(Items from a dataset)

================

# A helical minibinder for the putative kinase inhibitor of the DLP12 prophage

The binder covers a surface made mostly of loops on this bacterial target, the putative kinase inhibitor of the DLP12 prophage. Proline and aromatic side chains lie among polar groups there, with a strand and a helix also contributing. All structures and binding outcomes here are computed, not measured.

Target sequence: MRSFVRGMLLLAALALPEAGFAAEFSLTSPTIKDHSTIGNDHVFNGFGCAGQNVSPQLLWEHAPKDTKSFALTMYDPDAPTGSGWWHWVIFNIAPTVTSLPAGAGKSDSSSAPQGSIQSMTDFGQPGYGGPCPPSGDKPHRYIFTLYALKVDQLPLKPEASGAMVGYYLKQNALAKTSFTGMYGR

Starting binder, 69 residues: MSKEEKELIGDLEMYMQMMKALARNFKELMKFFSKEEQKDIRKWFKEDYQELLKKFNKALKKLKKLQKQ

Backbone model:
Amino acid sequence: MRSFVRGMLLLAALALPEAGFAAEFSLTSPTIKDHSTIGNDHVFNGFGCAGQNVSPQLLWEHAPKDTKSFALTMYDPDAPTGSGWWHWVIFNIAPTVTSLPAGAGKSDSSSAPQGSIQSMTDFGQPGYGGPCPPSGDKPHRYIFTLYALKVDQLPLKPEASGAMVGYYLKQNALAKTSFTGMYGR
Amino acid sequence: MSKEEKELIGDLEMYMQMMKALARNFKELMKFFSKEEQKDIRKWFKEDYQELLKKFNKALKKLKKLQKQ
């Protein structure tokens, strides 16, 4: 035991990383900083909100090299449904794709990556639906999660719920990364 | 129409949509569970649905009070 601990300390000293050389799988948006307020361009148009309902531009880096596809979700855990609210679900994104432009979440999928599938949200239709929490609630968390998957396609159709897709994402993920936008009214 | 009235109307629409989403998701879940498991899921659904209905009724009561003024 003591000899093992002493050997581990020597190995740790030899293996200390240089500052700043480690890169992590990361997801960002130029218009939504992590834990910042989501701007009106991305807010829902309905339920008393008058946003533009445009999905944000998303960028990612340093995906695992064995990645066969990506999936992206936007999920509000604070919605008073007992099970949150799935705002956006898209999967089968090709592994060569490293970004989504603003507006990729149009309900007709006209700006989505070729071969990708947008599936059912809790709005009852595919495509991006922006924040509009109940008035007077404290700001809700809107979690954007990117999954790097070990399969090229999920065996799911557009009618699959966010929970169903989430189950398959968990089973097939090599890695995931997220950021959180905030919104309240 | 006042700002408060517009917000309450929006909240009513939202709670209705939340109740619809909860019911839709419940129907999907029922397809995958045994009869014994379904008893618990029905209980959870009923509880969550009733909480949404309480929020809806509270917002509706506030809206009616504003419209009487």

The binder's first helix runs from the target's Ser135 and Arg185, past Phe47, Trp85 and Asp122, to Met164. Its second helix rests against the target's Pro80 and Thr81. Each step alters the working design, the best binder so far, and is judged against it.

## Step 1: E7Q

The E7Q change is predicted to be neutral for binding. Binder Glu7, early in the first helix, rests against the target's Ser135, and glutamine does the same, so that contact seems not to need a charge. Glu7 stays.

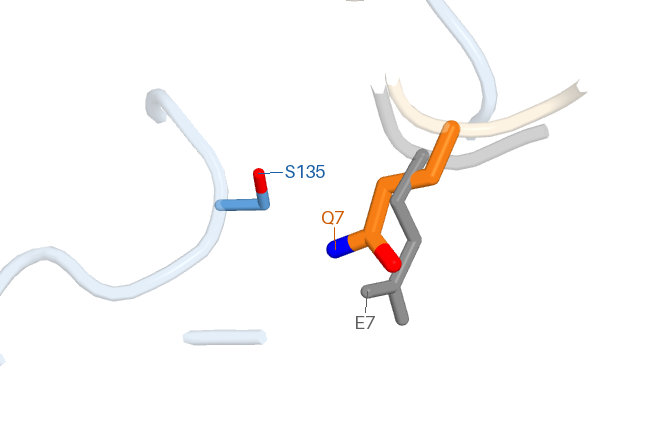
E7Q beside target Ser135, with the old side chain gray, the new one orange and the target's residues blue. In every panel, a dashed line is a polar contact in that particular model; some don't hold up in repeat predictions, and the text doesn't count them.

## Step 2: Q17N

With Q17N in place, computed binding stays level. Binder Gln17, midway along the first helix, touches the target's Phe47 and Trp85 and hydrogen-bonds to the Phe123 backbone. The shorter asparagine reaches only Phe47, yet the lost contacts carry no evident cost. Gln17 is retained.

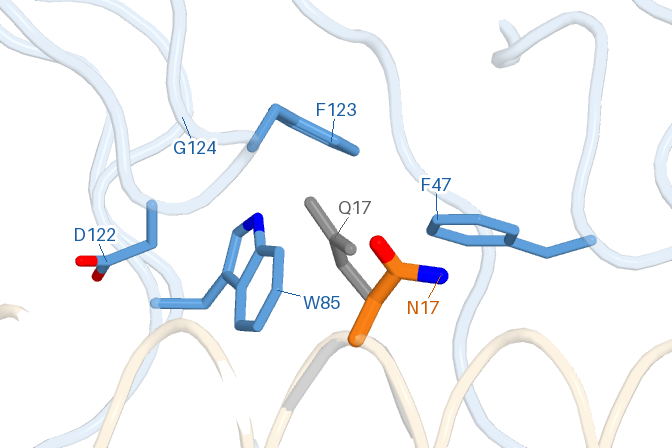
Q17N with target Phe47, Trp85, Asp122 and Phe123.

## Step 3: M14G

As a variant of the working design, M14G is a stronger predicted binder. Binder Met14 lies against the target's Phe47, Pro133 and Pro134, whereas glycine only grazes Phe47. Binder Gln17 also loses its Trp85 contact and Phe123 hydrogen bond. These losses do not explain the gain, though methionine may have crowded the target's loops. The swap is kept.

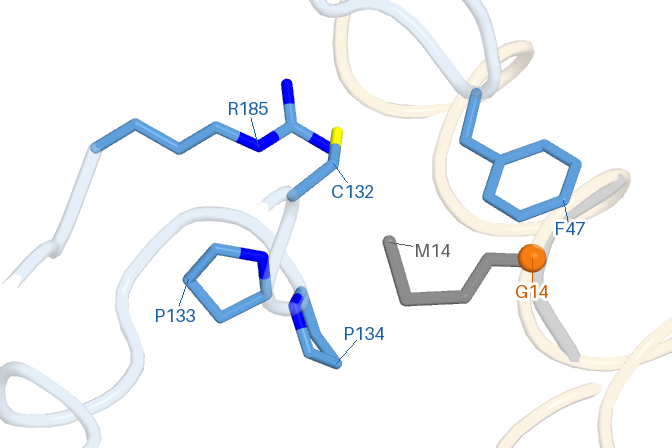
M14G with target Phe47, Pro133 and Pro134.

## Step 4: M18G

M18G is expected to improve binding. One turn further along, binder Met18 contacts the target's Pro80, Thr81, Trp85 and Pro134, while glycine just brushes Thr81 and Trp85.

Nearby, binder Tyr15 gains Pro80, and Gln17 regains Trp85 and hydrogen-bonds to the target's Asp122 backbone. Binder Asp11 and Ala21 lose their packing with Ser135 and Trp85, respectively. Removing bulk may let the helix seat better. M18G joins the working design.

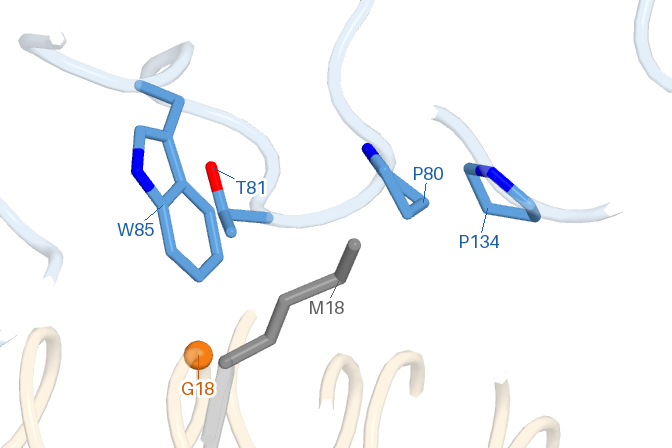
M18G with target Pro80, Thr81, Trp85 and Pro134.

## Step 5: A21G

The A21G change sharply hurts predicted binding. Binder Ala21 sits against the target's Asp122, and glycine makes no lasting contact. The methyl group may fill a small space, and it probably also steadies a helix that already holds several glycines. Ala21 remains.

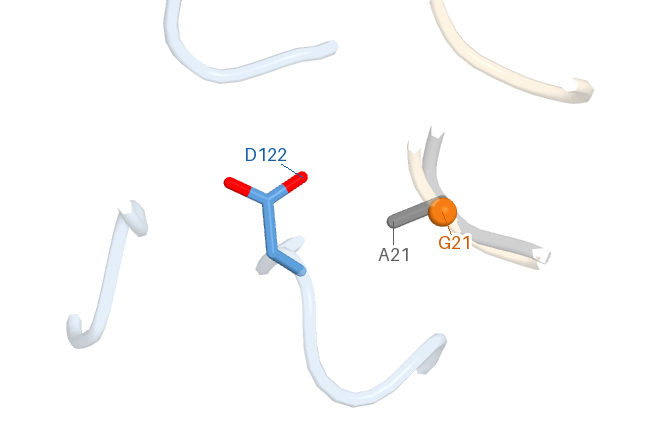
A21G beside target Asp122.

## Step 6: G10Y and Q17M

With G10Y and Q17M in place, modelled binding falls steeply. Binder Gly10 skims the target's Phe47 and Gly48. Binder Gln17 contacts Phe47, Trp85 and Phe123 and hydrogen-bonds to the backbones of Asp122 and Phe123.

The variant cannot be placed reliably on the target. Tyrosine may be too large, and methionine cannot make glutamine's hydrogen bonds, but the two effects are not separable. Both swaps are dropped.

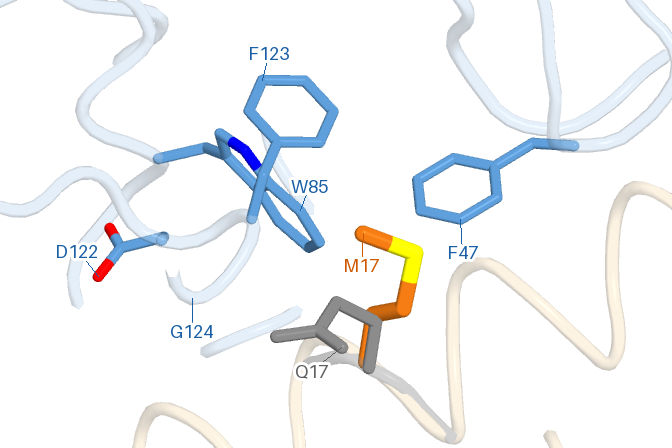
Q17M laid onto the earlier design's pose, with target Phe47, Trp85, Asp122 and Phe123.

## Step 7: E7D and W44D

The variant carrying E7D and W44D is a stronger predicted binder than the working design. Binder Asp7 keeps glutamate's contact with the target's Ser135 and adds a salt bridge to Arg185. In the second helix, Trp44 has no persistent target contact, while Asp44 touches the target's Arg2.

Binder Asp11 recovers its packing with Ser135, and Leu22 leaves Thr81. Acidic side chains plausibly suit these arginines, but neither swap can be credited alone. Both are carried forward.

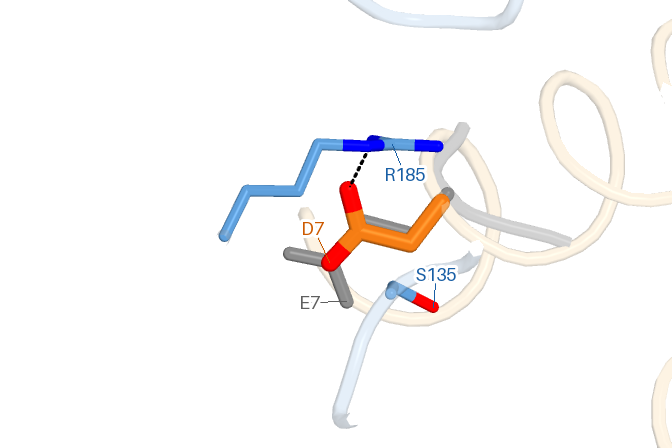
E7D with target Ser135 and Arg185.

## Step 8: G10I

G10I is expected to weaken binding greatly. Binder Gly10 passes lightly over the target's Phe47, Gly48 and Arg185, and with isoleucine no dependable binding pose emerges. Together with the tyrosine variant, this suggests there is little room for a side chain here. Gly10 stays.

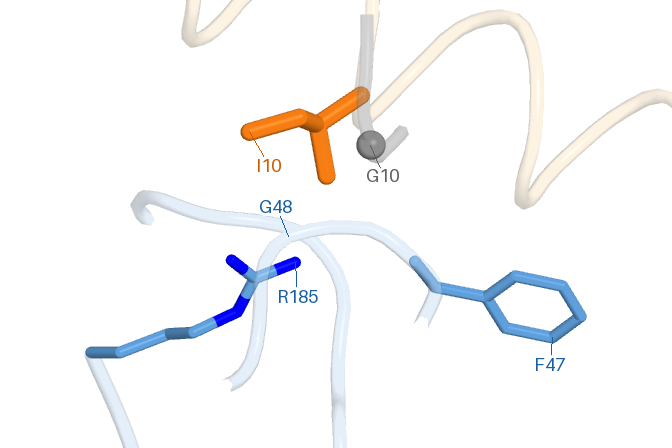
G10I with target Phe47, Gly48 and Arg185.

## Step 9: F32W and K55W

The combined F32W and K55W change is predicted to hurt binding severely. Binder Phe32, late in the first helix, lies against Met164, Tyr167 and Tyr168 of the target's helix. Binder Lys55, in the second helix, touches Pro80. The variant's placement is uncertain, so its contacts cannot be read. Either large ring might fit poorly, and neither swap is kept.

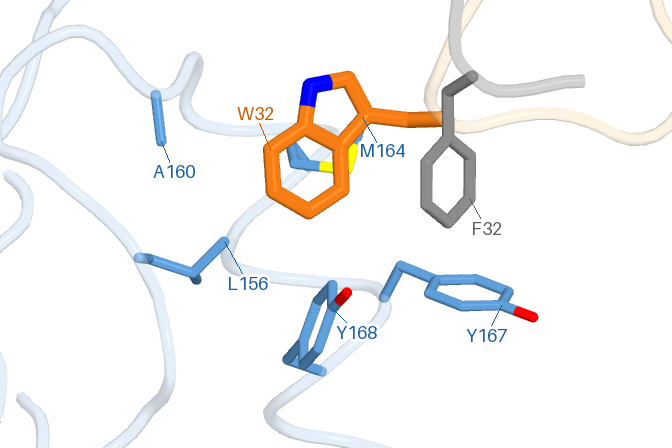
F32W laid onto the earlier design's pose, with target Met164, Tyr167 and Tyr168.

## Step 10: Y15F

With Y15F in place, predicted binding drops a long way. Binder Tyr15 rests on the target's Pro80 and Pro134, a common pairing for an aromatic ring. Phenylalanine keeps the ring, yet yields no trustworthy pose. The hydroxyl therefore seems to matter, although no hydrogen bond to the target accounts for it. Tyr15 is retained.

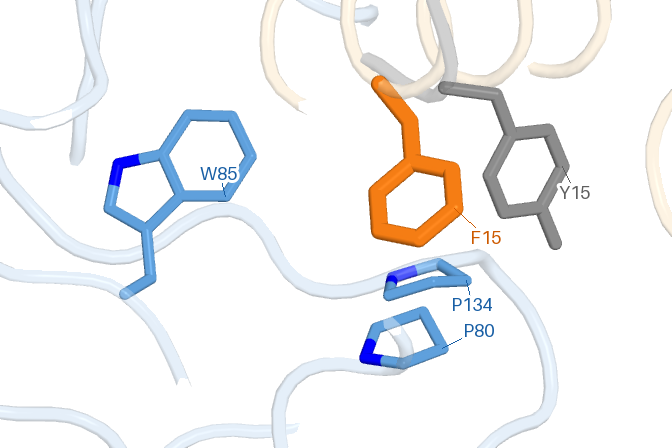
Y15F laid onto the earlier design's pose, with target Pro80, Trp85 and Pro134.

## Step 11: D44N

================

Extract all lines of the records above that include "neither".

- _Task response_
Binder Asp11 recovers its packing with Ser135, and Leu22 leaves Thr81. Acidic side chains plausibly suit these arginines, but neither swap can be credited alone. Both are carried forward.
The combined F32W and K55W change is predicted to hurt binding severely. Binder Phe32, late in the first helix, lies against Met164, Tyr167 and Tyr168 of the target's helix. Binder Lys55, in the second helix, touches Pro80. The variant's placement is uncertain, so its contacts cannot be read. Either large ring might fit poorly, and neither swap is kept.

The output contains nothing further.